All that is needed is each line of the entries holding the word "terminator", copied as it stands.

+--

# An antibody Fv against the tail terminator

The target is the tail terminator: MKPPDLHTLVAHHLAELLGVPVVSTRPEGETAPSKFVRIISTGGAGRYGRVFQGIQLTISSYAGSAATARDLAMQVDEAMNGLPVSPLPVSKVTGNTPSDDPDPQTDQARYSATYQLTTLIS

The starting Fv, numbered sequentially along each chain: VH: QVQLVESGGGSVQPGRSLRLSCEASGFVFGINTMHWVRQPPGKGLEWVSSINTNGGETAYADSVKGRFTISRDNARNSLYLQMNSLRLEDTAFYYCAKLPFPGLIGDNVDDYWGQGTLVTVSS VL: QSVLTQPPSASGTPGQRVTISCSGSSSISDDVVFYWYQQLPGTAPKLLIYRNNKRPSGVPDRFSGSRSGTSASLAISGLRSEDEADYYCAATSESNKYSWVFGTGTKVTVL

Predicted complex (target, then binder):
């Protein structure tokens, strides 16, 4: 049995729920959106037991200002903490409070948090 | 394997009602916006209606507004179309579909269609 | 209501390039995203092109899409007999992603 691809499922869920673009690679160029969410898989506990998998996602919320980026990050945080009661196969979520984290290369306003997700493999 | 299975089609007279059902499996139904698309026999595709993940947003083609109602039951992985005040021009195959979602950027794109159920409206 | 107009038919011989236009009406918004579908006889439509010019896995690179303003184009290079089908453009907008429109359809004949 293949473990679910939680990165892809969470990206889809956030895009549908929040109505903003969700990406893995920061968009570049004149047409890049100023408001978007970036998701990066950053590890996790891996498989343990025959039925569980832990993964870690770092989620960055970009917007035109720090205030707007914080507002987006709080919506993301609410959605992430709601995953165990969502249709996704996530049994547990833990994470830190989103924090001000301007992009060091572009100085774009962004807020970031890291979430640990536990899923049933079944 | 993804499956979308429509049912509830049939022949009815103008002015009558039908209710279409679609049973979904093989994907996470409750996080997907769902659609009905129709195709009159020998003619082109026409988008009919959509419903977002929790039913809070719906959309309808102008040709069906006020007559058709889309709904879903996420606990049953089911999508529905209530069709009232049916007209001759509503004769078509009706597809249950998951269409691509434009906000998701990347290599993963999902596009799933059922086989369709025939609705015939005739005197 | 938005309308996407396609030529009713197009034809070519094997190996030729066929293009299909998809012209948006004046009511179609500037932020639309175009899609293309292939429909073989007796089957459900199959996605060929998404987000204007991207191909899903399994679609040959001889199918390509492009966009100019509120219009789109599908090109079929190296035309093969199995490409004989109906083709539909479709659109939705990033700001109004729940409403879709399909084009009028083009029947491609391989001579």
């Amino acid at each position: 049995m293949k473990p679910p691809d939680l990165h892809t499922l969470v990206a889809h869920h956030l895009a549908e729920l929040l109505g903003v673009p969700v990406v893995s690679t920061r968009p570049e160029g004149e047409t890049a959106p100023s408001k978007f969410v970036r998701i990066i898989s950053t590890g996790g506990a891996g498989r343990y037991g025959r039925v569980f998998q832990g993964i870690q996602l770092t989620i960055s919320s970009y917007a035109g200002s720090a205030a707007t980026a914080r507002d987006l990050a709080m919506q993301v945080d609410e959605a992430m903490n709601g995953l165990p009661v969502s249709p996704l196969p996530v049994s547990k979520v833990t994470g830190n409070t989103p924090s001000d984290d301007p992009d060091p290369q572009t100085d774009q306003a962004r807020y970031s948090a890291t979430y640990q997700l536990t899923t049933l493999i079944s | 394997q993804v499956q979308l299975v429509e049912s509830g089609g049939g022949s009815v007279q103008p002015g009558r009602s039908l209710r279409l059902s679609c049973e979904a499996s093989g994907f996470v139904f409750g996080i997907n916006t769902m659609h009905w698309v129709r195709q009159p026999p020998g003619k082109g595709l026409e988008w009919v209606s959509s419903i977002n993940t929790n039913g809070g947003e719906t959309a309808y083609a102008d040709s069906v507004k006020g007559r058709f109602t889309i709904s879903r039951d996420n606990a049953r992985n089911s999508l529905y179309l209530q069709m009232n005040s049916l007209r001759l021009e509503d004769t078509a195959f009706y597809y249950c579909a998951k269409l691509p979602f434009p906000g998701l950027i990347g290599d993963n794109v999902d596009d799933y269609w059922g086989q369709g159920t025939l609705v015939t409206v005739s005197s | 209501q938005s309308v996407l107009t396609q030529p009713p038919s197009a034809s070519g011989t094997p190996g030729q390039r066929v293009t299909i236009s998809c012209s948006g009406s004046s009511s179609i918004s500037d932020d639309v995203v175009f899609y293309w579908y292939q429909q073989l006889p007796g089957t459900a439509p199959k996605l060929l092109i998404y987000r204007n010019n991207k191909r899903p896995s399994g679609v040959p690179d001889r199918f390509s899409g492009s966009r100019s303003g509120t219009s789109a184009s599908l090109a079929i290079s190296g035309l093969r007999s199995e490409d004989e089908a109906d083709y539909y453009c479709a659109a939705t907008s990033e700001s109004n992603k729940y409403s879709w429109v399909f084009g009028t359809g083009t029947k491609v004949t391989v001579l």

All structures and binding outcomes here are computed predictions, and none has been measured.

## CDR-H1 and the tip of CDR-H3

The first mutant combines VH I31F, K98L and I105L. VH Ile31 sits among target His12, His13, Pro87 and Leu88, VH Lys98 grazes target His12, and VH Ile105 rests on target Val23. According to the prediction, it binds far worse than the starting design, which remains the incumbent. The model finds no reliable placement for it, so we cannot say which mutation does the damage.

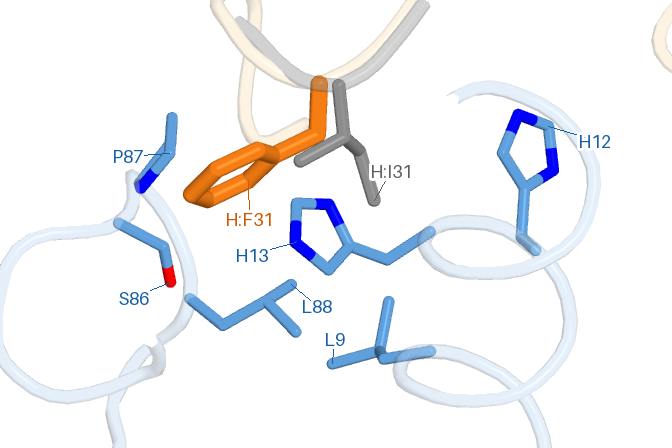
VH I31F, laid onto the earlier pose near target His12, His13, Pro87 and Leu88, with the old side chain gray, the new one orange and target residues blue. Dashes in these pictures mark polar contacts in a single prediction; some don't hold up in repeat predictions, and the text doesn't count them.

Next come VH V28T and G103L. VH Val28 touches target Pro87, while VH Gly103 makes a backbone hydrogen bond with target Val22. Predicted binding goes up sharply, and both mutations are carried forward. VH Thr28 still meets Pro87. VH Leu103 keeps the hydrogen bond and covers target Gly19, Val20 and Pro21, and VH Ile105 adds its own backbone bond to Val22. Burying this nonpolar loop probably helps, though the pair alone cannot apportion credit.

+--

## [Solved exercise]
# An antibody Fv against the tail terminator
The target is the tail terminator: MKPPDLHTLVAHHLAELLGVPVVSTRPEGETAPSKFVRIISTGGAGRYGRVFQGIQLTISSYAGSAATARDLAMQVDEAMNGLPVSPLPVSKVTGNTPSDDPDPQTDQARYSATYQLTTLIS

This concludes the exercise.